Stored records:
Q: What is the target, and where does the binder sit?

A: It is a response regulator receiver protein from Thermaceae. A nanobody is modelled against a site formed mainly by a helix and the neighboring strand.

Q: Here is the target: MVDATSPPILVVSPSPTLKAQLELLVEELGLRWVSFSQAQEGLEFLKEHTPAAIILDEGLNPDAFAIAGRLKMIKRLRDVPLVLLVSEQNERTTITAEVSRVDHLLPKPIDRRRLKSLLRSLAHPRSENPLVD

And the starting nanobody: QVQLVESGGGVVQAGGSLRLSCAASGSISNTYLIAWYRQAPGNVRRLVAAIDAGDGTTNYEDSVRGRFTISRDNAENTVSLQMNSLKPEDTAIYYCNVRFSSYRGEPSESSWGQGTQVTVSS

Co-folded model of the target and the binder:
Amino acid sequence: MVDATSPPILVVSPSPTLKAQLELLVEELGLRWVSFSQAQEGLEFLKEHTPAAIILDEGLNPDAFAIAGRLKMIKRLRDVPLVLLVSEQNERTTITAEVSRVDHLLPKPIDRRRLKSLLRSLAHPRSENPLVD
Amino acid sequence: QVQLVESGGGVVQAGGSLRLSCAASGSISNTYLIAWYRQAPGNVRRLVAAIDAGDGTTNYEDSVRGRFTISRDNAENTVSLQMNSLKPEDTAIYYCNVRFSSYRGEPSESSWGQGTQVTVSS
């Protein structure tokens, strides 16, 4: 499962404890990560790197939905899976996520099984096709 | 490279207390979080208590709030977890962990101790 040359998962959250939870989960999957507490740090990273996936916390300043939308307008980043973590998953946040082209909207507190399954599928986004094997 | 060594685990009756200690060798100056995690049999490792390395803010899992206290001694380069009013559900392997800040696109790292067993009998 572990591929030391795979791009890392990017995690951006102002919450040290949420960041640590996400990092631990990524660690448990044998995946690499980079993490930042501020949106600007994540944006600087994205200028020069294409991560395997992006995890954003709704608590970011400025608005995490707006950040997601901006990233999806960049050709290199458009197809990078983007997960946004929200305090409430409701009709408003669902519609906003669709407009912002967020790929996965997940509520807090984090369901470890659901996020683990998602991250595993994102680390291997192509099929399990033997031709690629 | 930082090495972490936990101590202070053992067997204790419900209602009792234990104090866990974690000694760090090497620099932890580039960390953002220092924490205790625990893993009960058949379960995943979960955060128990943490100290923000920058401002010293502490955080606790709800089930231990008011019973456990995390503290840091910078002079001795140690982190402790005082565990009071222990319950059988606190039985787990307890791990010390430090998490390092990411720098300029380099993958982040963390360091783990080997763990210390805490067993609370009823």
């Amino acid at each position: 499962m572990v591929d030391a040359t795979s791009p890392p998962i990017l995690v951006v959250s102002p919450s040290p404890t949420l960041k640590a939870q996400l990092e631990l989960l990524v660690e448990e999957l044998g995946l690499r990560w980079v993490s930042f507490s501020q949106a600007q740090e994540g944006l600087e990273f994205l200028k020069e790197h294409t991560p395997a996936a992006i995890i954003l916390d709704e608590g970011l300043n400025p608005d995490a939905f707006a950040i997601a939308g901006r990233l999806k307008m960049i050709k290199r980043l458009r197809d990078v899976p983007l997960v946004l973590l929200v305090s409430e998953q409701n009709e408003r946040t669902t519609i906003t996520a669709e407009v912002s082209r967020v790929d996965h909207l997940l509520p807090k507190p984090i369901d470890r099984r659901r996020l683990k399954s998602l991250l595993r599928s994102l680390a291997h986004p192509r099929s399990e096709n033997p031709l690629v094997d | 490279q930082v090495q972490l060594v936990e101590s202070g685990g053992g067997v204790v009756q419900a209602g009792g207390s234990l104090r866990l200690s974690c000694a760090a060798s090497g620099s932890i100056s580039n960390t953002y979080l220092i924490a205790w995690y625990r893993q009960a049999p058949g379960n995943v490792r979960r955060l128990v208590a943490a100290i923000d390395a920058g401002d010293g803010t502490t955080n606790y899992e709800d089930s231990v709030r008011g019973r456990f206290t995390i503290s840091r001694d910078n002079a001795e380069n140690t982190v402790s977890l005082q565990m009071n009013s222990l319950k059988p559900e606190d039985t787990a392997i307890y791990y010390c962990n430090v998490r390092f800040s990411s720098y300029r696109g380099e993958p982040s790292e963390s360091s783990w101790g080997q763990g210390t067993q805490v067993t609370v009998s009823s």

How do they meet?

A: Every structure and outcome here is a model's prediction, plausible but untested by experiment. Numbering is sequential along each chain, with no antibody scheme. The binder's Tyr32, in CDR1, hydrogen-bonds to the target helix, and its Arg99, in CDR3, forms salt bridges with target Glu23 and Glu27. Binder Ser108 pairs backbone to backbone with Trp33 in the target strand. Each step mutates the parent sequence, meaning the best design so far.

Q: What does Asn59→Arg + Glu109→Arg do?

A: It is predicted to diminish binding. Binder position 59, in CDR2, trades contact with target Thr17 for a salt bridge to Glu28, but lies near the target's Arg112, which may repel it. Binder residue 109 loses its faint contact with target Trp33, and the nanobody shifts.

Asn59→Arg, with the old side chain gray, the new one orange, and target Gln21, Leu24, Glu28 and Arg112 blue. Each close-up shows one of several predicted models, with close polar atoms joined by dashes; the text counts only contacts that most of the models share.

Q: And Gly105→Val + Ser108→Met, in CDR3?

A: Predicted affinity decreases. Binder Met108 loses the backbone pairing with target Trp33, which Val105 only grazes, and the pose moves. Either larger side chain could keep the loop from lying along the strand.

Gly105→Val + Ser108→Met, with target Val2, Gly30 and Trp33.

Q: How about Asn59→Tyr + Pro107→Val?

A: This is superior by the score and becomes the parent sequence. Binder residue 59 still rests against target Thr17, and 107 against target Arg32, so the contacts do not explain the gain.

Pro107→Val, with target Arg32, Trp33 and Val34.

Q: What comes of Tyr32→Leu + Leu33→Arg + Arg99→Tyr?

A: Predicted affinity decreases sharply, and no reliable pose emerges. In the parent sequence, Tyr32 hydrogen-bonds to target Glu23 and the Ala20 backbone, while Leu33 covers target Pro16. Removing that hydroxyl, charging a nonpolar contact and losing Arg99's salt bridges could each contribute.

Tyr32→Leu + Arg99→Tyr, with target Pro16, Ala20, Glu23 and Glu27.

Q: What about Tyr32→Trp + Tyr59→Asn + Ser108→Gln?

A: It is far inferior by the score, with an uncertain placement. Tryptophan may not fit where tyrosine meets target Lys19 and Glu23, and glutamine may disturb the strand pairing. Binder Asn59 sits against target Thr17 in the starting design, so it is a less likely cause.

Task description: Exact duplication is required for the lines above, from the line that contains "Pro107→Val, with target" to the line that contains "Q: What comes", inclusive; omit all others.

Expected answer:
Pro107→Val, with target Arg32, Trp33 and Val34.

Q: What comes of Tyr32→Leu + Leu33→Arg + Arg99→Tyr?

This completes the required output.